Рассказывали, жил-был будто в затворе один монах, а безжалостно-жестоковыйный «сами знаем кто» травил и терзал его душу помыслами и видениями. И до того – рассказывали Хмелеву – запрельщал, замучил бедуна в брани его, что раз, в тяжкую минуту, упал пустынник на лице свое пред святым образом и из самоей потай-глуби сердечной возопил: «Спаси, Блаже-любимиче, помилуй мя, разреши... Отведи напасть супостатову!»

И – о чудо! – не успел довершить моление, мука тяжкая прервалася.

Возрадовался подвижник, отдал благодарение Троице и за долгие сроки вопервой уснул в катебке несмущаемо.

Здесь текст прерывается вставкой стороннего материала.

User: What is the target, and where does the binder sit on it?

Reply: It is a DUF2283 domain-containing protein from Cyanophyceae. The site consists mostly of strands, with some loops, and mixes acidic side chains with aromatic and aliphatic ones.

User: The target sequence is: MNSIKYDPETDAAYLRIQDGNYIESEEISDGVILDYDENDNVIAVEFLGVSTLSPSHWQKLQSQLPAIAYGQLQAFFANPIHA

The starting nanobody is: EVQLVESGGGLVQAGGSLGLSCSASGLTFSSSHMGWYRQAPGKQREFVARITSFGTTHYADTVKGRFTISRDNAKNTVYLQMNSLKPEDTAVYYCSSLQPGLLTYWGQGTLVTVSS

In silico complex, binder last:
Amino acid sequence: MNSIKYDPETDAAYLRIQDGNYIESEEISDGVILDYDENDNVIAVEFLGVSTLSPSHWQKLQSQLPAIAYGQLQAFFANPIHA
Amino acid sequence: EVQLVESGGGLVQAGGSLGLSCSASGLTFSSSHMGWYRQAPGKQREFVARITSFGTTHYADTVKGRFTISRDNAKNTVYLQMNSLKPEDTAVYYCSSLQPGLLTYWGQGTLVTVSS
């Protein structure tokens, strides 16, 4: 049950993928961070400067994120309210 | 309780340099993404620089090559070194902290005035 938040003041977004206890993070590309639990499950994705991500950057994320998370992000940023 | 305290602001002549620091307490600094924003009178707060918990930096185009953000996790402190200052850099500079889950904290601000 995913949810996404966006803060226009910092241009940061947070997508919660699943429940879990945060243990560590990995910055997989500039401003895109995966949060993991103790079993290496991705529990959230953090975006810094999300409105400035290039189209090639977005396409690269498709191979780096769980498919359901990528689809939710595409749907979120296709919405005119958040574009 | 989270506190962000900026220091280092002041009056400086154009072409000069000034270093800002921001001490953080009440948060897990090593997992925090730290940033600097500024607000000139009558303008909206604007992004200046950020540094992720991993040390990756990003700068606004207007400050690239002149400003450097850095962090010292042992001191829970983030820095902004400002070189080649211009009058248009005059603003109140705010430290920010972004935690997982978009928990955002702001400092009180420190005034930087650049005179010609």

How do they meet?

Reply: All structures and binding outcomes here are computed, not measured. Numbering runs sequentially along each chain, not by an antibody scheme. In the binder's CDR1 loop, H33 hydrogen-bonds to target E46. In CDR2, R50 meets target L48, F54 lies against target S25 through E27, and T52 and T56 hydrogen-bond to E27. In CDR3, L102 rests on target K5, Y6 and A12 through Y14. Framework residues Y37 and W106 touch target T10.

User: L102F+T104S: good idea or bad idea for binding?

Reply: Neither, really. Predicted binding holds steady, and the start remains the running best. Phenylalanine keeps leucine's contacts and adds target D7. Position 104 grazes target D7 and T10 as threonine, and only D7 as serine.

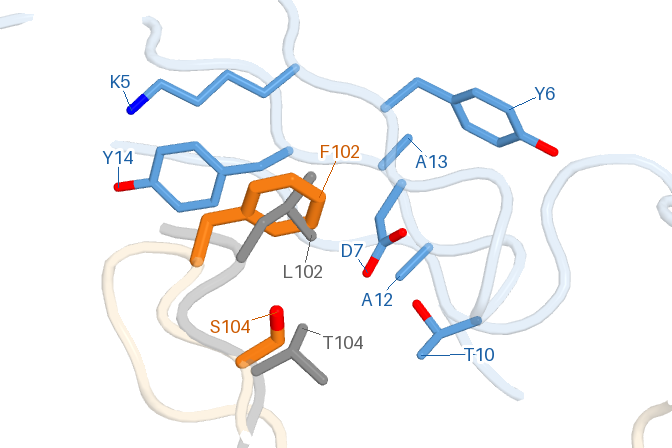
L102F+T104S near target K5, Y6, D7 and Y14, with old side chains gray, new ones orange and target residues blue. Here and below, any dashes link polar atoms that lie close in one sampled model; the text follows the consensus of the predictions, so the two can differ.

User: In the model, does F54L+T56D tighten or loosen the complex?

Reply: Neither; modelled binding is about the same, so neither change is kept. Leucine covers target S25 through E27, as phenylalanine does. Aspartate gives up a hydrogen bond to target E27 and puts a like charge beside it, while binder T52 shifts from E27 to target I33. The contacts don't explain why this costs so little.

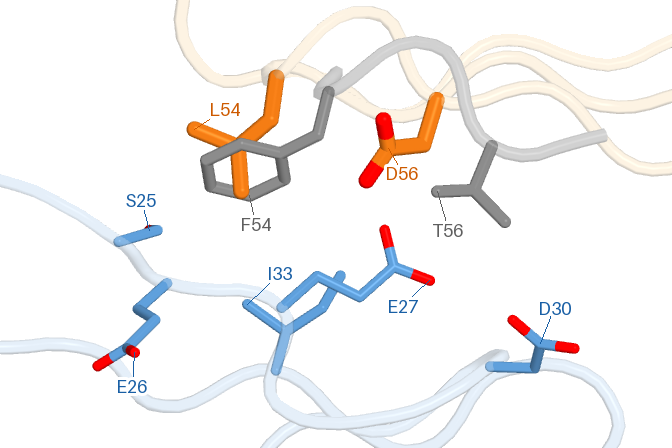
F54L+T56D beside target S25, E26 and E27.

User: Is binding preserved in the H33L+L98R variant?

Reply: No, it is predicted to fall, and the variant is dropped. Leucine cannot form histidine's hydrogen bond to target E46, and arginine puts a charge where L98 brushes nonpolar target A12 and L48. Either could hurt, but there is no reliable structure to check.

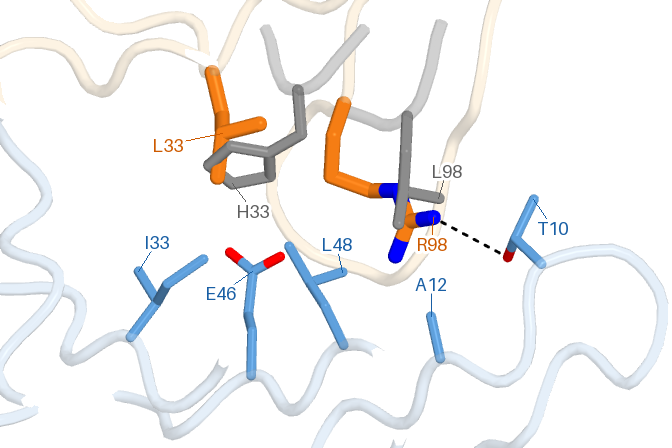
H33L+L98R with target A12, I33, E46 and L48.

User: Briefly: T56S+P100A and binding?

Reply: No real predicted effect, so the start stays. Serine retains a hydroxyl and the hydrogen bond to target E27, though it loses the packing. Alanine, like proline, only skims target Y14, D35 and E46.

Но минул (рассказывали Хмелеву) день, настал другой, подступил третий, и восчувствовал простец в душе странную пустоту.

* * *

Рубаха, Анатолий Андреевич, по образованию советский философ, раньше, во прежние времена, читал в пединституте диалектический материализм, истмат и научный, едрена матрена, коммунизм.

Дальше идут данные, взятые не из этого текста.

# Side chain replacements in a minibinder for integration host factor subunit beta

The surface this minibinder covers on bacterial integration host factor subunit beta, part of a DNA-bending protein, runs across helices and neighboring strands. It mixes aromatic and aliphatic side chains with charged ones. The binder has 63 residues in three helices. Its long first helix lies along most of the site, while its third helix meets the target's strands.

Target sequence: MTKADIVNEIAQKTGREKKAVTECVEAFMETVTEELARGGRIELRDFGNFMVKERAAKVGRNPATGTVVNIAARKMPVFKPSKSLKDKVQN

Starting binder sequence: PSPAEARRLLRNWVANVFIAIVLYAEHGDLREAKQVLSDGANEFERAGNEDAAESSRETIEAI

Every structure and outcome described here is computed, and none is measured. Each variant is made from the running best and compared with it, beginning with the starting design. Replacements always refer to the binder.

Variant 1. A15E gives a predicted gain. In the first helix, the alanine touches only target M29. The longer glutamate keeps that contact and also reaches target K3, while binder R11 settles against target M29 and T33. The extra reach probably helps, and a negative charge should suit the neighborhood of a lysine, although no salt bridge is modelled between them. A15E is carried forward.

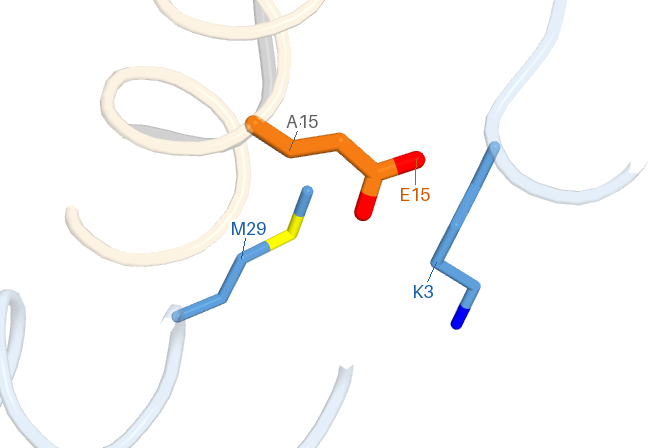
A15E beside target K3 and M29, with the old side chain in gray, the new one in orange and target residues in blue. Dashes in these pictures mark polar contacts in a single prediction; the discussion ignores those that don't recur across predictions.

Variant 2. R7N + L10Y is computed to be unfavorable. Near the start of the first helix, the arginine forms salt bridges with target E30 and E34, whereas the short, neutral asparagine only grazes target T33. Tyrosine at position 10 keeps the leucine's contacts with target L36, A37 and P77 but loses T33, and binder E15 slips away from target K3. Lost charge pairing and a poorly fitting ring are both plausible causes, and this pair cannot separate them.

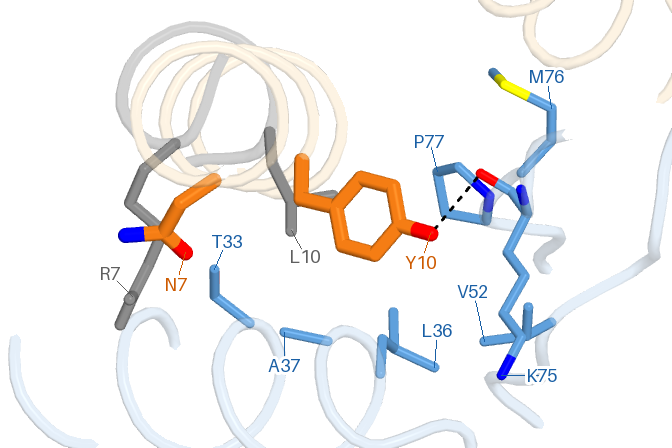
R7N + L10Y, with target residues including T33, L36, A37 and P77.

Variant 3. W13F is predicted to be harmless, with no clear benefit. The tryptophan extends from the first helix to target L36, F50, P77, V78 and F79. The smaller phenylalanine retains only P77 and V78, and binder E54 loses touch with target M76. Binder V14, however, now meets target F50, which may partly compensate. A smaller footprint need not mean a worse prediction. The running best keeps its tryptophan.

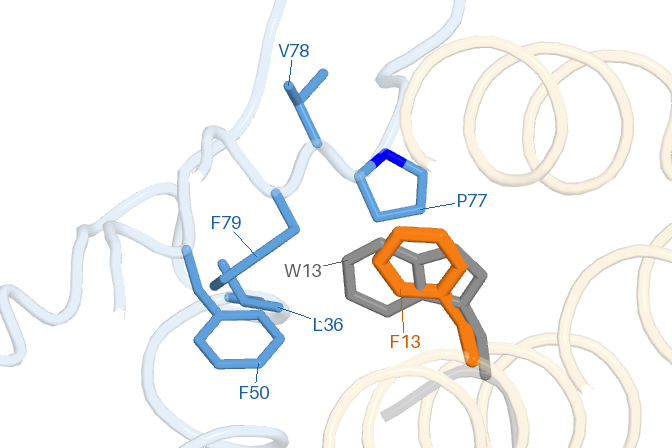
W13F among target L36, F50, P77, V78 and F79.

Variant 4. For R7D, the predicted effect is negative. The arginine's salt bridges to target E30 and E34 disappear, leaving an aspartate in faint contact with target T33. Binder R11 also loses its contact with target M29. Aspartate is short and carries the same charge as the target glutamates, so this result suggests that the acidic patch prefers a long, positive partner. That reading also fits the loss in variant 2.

В Казимове он учил в местной восьмилетке всяческой истории и, вдовесок, у мальчиков пятого-шестого классов вел трудовое воспитание.

Жена Рубахи – Елена Всеволодовна – преподавала язык и литературу, а Арина, их дочь, посещала четвертый класс.

Доктор же Плохий заведовал казимовской медсанчастью и в отличие от теснимого на постое семейного приятеля один занимал две комнаты в четырех-квартирном прибольничном коттеджике.

Раз в полугодие из Санкт-Петербурга наезжала к нему дочь, студентка, а когда уезжала, Мефодьич – и сие ведала вся деревня – на неделю-другую запивал, не прекращая, однако, вести прием и амбулаторно, по мелочи, оперировать.

– Выйду на пенсию, – мрачно прогнозировал он в посубботние их у Хмелева сходки, – больницу ликвидируют, с хаты сгонют, а сварганят дом ветеранов какой-нибудь на хозрасчете. На одну старушечью пенсию полтора жруна персонала.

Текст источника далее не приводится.